August - October reporting season should sort out fact from market fiction

The looming New Zealand reporting season that rolls out at the beginning of August is going to be a very good differentiator of fact from fiction.

Has our stockmarket got it right with its wild mood swings and huge markdowns in stock prices for most of our listed companies or has it gone way off track as usual and over reacted to the incessant bad news about the economy and some companies that have had particularly bad recent results and a large number that have had profit warnings?

I tend to err on the side of over reaction.

One stock in the Share Investor Portfolio that has been particularly hard hit over the last few months in terms of share price, Sky City Entertainment Group [SKC.NZ], didn't really participate in the recent upswing in stock prices across the board but its profit is going to be inline with last years result and its market update earlier this year - as it has been for the last 2-3 years when its share price was more than double its current levels. Go figure. Its share price was up 10c this last Friday at market close, on very large turnover, indicating that the result coming out late in August might be even better than indicated.

As investors and market watchers, we already know which companies are likely to underwhelm. The retail market sucks a kumera ; The Warehouse Group [WHS.NZ] , Pumpkin Patch Ltd [PPL.NZ] and Hallenstein Glasson [HLG.NZ] are going to disappoint the market, and that is clear if you just walk around the malls and ask your friends what they have been buying lately, but their respective stock prices have either been steady or up slightly in the last few months. Companies such as Contact Energy Ltd [CEN.NZ] and Goodman Fielder[GFF.NZ] have forecast lower profit this reporting season but their share prices have maintained relative value. Most export related businesses are suffering except for a notable one of two which are doing better than ever -like my own Fisher & Paykel Healthcare [FPH.NZ]. In comparison to Sky City's good February results, this shows little good judgment when it comes to picking companies with good medium term future profits when you look at what value Mr Market puts on them.

A stock that has simply rocketed in share price over the last few months is Restaurant Brands Ltd [RBD.NZ]. That has been an over reaction to a claw back to profit for the fast food operator where its share price has almost doubled from its early 2009 lows in the 50 - 60c range.
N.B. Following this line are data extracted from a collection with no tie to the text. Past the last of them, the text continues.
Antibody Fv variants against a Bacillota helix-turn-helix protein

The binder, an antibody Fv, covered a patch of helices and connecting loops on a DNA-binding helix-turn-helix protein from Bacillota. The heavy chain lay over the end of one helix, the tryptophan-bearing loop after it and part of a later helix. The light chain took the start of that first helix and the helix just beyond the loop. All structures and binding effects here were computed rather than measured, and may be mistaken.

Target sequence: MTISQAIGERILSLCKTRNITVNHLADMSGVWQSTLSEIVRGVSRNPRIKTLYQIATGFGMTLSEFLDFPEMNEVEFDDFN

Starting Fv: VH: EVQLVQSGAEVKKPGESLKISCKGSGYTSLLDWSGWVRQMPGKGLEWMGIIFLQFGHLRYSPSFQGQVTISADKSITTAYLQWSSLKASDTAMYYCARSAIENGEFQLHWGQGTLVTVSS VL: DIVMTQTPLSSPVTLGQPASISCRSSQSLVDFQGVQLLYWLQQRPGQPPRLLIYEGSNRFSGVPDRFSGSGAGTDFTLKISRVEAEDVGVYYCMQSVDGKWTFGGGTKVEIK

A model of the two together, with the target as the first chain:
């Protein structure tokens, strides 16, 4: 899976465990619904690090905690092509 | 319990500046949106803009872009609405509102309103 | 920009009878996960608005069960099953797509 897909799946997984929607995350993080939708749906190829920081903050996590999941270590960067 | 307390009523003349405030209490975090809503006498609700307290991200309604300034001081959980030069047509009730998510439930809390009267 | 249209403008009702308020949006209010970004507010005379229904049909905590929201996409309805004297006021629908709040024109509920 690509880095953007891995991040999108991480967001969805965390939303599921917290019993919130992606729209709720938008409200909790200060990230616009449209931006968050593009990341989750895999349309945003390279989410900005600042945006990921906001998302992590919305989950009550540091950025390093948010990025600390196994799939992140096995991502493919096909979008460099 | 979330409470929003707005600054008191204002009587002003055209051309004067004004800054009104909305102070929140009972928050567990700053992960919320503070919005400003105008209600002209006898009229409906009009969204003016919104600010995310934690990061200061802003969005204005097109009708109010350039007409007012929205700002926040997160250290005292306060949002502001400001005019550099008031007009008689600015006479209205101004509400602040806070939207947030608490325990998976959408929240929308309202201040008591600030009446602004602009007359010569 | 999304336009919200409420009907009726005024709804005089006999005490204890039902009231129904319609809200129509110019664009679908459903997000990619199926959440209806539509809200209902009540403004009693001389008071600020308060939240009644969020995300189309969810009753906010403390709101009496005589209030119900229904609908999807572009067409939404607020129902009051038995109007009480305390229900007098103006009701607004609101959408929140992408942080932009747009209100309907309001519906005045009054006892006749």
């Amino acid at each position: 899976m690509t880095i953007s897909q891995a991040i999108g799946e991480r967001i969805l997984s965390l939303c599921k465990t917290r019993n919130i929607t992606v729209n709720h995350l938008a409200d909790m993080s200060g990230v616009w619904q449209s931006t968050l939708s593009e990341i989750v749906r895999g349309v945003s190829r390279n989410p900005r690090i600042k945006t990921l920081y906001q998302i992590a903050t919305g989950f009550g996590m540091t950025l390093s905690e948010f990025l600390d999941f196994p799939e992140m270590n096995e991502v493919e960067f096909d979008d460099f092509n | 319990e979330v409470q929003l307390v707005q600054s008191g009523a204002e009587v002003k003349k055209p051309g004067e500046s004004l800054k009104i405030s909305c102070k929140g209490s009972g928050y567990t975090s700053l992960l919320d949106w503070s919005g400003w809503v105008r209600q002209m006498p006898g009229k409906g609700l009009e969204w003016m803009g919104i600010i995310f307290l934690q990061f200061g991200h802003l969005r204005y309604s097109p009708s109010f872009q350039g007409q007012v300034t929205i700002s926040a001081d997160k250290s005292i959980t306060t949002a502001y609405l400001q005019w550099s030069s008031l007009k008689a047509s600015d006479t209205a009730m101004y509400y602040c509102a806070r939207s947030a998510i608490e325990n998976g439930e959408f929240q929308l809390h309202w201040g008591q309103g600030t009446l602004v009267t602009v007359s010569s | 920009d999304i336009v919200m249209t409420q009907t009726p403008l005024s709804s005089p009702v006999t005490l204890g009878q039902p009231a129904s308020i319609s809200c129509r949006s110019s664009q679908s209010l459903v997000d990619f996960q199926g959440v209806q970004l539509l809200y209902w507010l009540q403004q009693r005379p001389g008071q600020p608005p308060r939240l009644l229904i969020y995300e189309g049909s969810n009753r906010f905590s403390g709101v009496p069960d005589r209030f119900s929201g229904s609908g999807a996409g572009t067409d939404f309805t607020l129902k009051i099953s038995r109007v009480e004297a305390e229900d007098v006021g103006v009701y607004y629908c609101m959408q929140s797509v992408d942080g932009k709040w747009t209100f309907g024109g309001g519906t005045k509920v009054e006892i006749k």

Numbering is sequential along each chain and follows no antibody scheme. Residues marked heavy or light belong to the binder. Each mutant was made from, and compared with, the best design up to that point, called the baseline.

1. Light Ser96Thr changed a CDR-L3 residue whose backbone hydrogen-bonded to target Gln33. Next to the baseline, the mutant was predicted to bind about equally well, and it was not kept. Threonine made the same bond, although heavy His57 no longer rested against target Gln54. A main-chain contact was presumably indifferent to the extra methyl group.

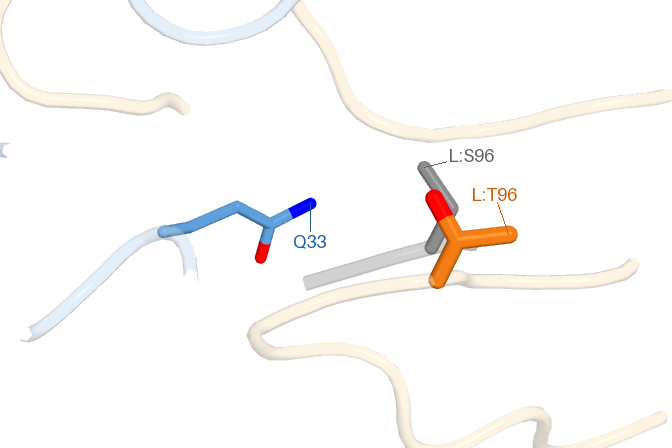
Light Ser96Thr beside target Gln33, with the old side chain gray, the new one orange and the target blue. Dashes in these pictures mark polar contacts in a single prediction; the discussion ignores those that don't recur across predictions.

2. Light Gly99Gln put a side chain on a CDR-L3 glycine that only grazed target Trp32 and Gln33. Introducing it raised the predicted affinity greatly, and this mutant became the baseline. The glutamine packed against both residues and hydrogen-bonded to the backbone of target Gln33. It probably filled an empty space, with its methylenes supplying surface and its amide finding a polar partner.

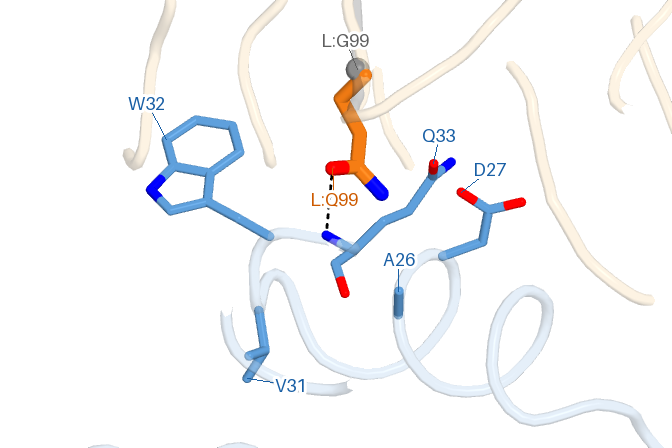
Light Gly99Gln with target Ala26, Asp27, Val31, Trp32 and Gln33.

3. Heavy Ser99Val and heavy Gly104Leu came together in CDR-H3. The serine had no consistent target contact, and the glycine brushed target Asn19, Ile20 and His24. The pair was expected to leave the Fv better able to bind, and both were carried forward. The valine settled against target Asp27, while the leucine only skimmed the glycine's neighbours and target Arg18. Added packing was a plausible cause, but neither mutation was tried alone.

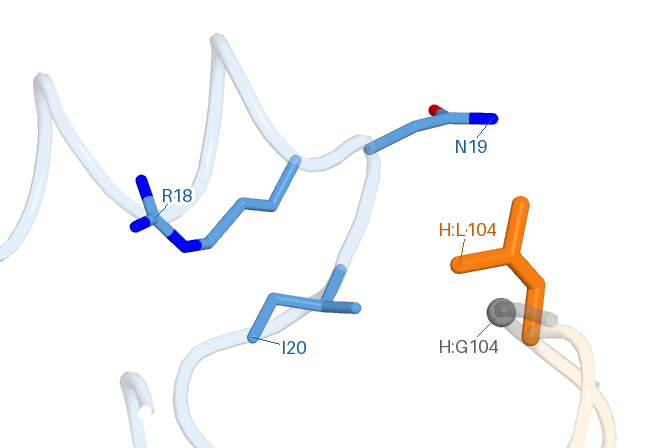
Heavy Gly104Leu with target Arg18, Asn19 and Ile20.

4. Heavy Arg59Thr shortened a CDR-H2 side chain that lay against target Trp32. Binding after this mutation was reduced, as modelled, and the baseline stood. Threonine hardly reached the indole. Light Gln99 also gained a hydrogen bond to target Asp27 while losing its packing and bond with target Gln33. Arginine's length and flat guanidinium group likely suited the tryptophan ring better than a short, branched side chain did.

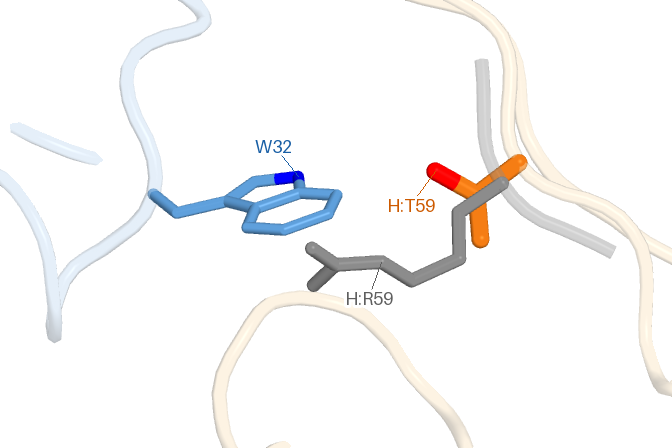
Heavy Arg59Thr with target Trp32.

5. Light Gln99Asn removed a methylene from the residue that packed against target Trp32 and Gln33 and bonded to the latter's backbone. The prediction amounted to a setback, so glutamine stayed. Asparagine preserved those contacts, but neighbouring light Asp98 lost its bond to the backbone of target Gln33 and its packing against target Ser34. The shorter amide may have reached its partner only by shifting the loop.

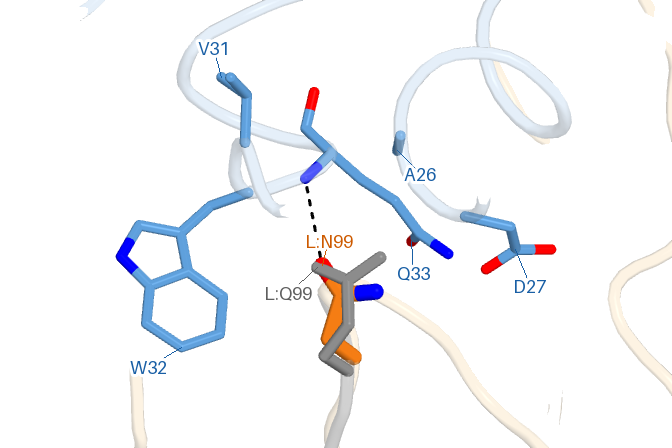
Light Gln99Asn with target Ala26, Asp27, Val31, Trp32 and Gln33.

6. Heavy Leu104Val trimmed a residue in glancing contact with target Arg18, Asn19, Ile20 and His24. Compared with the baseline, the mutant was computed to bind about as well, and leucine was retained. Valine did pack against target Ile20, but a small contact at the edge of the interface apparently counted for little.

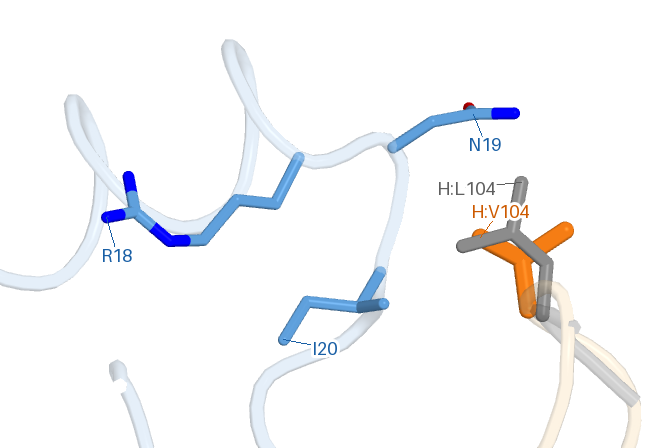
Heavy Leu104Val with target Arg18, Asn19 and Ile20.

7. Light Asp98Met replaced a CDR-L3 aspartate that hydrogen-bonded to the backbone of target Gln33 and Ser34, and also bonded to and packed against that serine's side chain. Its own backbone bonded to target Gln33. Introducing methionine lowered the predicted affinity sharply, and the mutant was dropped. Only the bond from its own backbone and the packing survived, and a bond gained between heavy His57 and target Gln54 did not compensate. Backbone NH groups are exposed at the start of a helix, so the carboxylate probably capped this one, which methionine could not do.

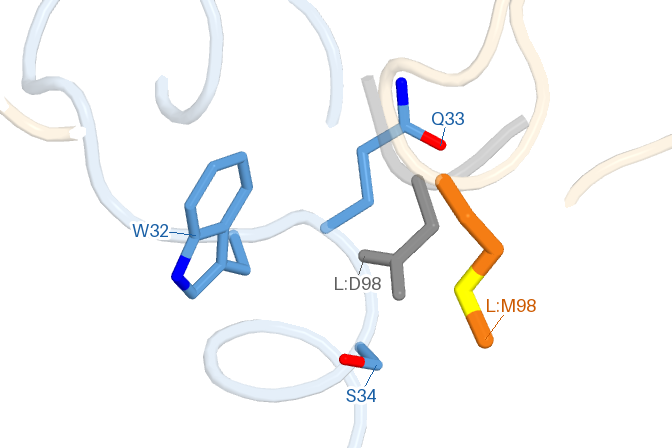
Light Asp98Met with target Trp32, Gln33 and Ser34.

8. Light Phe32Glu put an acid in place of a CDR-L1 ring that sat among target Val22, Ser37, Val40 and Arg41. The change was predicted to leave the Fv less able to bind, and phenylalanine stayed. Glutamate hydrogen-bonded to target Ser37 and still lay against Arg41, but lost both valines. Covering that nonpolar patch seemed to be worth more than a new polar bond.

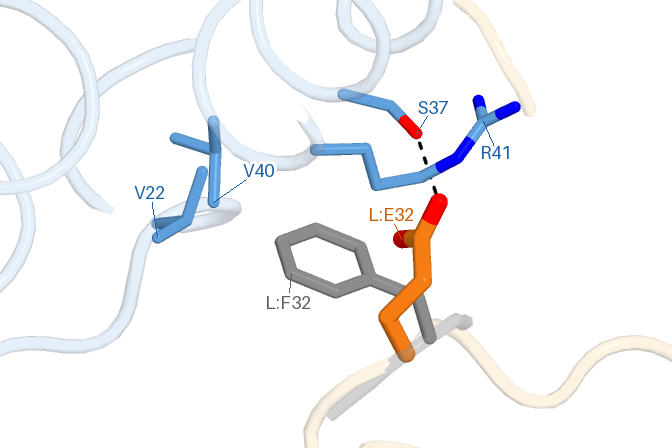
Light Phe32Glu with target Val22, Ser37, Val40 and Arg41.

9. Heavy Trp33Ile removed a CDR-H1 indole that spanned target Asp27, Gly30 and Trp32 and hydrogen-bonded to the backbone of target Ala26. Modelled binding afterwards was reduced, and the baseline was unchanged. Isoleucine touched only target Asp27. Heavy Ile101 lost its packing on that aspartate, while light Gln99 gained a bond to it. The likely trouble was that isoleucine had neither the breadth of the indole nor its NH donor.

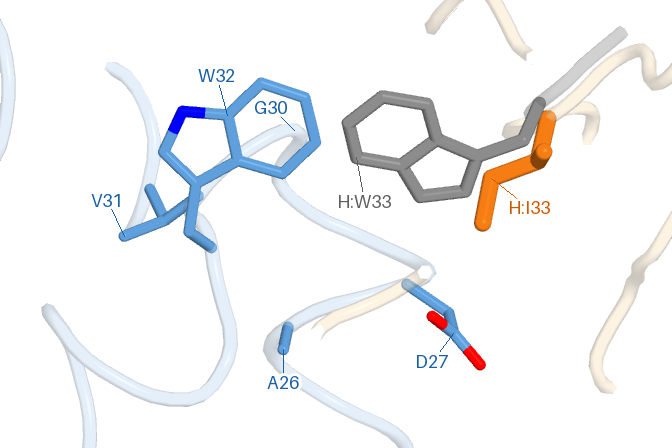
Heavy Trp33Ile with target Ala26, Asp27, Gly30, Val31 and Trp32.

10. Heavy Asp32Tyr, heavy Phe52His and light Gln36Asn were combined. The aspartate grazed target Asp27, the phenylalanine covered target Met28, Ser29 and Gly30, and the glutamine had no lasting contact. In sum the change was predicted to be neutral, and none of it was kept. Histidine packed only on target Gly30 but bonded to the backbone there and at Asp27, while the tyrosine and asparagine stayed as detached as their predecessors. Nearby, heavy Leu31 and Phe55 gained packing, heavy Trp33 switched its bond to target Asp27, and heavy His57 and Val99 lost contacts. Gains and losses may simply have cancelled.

Clearly this sort of stock movement is a major departure of fact from reality - its profit is no higher than it was 10 years ago and forecasts show only a small rise in profit from current levels, but the market has forgotten the poor financial history of this company and given the stock price a Viagra like status when it comes to valuing what the company is worth.

Telecom New Zealand's [TEL.NZ] stock price seems to have accelerated in share price of late but all indications are that profit is going to be well down on last year and a sense of uncertainly has enveloped company operations because of regulatory and economic restraints and the expense of rolling out their new XT mobile service. Will the market react in a realistic way when the bad bottom line figures finally surface in their accounts in August?

Ahh but you forget about Telecom's big dividend Darren! Attractive to international market watchers and Kiwis alike. Yeah OK, but how long can that last.

Reporting season is always a good way to sort the wheat from the chaff- if you can understand most of the gobbledygook in company reports - and this coming reporting season will be more relevant to that mantra than any other year in recent memory simply because of the economic uncertainty that currently prevails but the time for some caution should come now, when deciding to buy stocks. It looks to me that some are piling into stocks simply because they see stock prices rising and that isn't a clever way to buy, especially in a beaten down market.

I have been buying recently but not all stocks should be bought because they appear to be "on sale". I bought for my own reasons because I consider them cheap and good companies.

I bought more Michael Hill International [MHI.NZ] and Auckland International Airport [AIA.NZ] recently because I like the good management of the former and the monopoly status of the latter.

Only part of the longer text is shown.